Three minutes to midnight: Climate change pushes Doomsday Clock forward

Climate change and nuclear tensions have brought 'the end of the world' closer than at any point since 1983, according to the Bulletin of Atomic Scientists who operate the fabled Doomsday Clock.


The Clock – first built in 1947 – was changed to three minutes to midnight yesterday, reflecting the ‘very high probability of global catastrophe’. Unchecked climate change and global nuclear weapons modernisations are the main reasons for the alarming update, said a statement from the board of scientists.

“World leaders have failed to act with the speed or on the scale required to protect citizens from potential catastrophe,” reads the Bulletin. “These failures of political leadership endanger every person on Earth.”
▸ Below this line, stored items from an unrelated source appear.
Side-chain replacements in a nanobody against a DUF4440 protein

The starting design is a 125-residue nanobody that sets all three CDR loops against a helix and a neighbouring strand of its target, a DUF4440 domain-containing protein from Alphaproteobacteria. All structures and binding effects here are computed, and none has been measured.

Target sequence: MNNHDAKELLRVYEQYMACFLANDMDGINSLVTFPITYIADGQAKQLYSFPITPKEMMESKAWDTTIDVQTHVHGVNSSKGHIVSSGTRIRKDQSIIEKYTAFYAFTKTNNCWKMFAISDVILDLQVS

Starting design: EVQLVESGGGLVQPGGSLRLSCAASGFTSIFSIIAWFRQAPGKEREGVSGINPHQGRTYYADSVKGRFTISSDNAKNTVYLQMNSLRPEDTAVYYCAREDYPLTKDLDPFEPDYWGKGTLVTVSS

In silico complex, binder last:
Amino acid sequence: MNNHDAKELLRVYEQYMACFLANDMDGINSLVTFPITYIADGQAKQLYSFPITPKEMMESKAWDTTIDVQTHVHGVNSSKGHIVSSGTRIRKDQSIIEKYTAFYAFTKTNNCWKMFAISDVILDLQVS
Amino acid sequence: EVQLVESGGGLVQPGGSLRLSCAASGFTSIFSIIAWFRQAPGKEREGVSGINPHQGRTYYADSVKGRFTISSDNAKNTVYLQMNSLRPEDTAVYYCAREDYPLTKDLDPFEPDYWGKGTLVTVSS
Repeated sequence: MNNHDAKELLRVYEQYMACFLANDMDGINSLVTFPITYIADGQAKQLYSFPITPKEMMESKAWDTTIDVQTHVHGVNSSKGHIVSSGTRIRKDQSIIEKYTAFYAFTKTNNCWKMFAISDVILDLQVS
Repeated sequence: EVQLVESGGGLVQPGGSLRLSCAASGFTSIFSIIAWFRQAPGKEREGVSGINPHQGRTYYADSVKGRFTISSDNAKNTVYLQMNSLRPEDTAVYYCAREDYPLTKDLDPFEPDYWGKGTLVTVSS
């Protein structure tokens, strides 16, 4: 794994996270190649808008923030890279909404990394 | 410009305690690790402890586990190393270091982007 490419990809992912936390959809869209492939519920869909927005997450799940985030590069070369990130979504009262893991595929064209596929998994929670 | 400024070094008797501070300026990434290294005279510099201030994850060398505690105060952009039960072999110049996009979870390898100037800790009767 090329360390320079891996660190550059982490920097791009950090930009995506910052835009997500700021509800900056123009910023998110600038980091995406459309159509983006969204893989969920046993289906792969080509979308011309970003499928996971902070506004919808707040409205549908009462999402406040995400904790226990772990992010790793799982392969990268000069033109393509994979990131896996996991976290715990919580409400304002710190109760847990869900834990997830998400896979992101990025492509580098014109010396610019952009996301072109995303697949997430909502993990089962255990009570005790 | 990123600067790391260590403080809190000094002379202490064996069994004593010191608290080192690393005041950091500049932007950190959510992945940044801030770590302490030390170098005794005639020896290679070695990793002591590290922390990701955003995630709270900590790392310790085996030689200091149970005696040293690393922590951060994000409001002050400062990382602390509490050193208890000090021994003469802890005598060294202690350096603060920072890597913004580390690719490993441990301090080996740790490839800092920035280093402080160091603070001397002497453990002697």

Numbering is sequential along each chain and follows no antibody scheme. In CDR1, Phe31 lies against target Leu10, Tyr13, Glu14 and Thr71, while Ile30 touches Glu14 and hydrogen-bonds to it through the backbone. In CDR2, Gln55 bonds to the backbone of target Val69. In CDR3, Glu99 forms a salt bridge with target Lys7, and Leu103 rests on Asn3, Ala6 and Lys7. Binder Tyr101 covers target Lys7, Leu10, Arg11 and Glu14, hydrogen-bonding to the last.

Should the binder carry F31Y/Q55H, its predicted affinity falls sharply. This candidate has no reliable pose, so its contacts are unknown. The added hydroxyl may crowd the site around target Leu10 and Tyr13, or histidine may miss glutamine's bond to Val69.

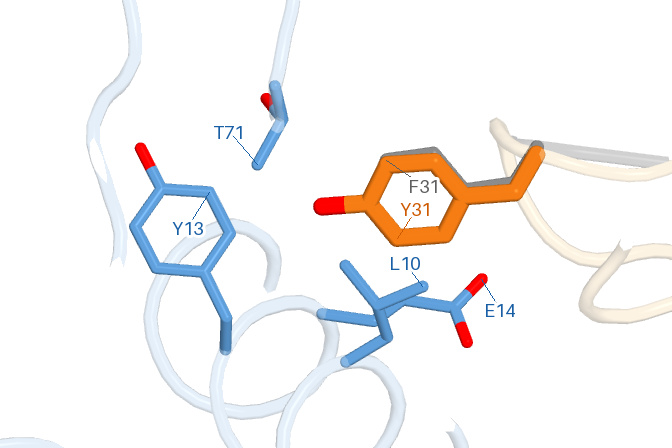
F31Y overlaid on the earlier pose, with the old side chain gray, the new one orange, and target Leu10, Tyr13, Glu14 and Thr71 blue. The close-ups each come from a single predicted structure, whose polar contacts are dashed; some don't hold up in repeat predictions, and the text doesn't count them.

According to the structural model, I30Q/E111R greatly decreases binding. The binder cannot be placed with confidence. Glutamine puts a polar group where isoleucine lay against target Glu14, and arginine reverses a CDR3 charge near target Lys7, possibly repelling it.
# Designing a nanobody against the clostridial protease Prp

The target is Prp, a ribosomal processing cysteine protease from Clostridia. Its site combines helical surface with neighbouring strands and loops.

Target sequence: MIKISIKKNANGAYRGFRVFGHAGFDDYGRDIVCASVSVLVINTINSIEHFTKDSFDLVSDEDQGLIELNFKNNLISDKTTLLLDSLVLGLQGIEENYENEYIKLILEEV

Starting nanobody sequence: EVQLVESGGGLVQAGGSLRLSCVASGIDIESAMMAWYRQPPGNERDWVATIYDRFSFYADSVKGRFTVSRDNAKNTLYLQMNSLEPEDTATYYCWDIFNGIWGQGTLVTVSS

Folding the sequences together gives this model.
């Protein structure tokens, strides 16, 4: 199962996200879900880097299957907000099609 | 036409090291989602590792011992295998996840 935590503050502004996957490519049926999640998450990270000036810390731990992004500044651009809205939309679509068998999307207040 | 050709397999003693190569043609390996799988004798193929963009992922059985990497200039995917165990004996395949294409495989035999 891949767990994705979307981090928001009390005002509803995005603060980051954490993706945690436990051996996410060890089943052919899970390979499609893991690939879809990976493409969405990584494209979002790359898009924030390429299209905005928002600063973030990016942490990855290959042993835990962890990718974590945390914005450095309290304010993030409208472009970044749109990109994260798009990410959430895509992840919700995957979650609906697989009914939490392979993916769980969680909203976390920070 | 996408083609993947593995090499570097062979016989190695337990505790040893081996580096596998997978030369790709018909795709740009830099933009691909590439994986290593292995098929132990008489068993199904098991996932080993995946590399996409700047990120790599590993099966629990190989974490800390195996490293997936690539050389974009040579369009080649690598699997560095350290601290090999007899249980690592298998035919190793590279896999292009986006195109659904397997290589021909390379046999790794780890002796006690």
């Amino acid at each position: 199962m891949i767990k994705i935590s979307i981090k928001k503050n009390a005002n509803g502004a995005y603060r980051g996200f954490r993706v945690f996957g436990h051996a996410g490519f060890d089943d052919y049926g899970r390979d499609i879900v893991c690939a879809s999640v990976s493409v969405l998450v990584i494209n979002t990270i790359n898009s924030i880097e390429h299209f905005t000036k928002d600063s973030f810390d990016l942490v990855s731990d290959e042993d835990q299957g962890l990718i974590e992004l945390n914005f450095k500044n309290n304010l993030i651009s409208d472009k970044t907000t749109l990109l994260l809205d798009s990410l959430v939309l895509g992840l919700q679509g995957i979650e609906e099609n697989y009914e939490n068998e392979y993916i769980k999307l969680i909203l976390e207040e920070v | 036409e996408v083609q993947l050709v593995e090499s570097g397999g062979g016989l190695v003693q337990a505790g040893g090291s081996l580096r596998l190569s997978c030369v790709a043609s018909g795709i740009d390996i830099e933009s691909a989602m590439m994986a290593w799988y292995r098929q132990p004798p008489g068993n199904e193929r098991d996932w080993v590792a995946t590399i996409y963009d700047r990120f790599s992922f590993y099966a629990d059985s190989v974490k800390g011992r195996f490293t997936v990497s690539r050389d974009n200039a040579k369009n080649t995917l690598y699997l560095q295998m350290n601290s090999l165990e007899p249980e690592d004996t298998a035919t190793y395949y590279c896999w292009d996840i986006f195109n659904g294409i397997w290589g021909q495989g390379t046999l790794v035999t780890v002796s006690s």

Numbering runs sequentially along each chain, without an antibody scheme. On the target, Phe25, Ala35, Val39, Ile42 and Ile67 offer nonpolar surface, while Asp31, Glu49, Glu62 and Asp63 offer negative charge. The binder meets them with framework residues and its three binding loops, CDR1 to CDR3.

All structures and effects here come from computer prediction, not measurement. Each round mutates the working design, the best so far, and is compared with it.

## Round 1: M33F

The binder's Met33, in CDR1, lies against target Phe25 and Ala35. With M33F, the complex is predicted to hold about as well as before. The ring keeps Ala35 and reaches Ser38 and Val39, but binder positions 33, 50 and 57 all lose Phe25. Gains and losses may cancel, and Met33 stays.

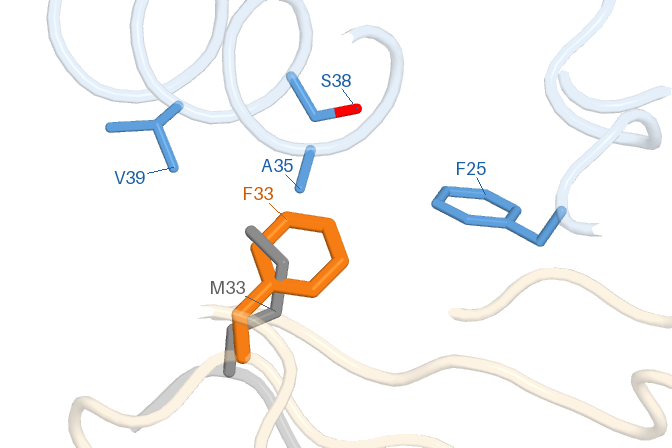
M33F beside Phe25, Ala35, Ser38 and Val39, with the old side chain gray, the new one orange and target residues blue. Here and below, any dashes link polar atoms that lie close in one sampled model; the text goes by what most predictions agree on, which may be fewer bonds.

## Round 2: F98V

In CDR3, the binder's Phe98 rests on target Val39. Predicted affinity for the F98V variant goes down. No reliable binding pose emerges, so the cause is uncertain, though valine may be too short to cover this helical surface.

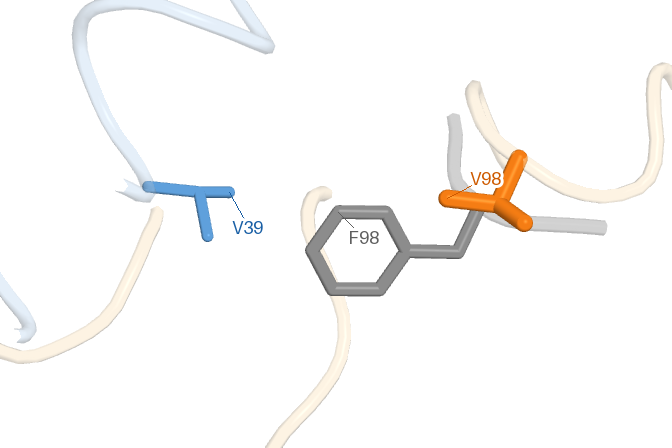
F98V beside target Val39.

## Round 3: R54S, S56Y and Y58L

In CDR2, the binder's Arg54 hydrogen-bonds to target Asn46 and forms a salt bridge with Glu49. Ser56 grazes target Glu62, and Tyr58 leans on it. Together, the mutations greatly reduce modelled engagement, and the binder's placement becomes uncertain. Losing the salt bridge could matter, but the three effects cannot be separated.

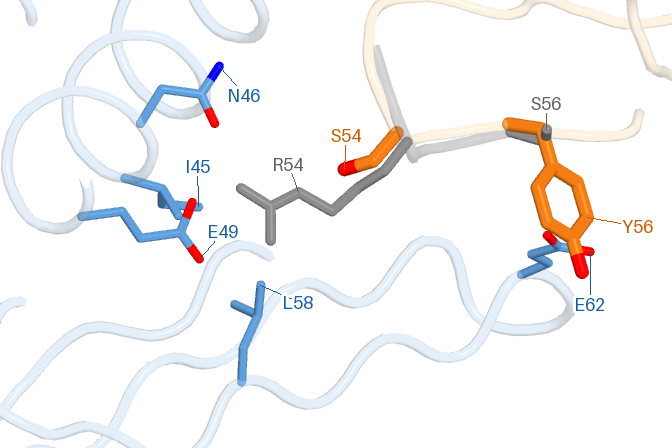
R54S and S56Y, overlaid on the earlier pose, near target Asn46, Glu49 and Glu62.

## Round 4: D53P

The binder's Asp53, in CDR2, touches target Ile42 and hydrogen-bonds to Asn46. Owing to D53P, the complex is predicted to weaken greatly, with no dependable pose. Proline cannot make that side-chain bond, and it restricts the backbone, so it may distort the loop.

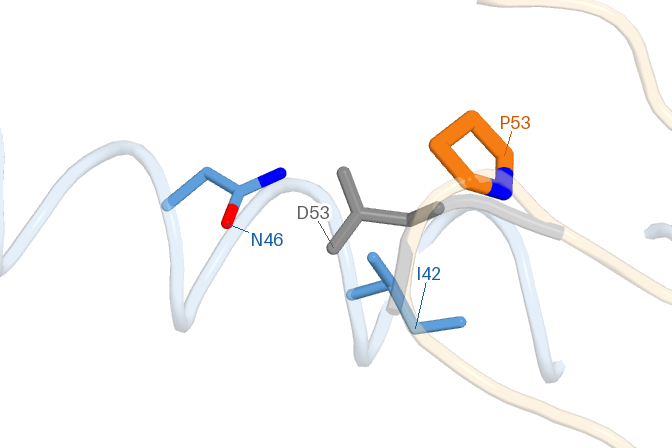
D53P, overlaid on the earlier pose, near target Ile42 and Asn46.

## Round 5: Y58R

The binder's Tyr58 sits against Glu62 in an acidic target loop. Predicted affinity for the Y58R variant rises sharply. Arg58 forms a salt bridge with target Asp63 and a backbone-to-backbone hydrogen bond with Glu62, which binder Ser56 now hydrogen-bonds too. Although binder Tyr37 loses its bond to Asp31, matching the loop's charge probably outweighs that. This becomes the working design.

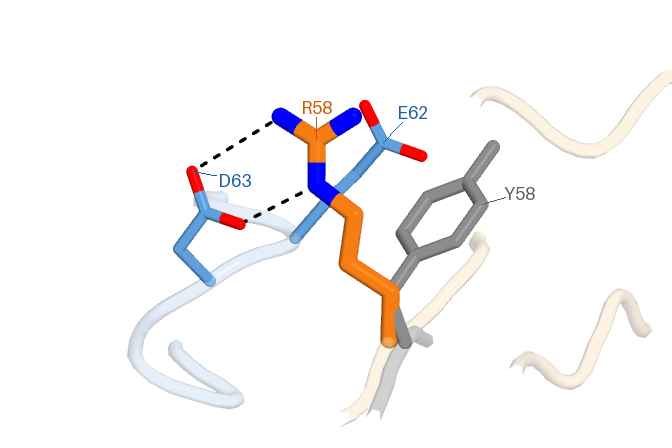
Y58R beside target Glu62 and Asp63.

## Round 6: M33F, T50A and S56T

The adjustment – the first in three years – was made by a team of scientist, including 17 Nobel Prize winners.

Alarming-clock

The only time the planet has been closer to destruction, according to the Clock, was in 1953 after the first hydrogen nuclear bomb was tested. The last time the clock reached 3 minutes to midnight was 1983 when “US-Soviet relations were at their iciest,” according to the Bulletin.

Sivan Kartha, member of the Bulletin of the Atomic Scientists, and a senior scientist at the Stockholm Environment Institute, said: “Global greenhouse gas emission rates are now 50% higher than they were in 1990. Emission rates have risen since 2000 by more than in the previous three decades combined.

“Investments have continued to pour into fossil fuel infrastructure at a rate that exceeds $1trn per year, with additional hundreds of billions of dollars in continued fossil fuel subsidies. We can and must turn this around.”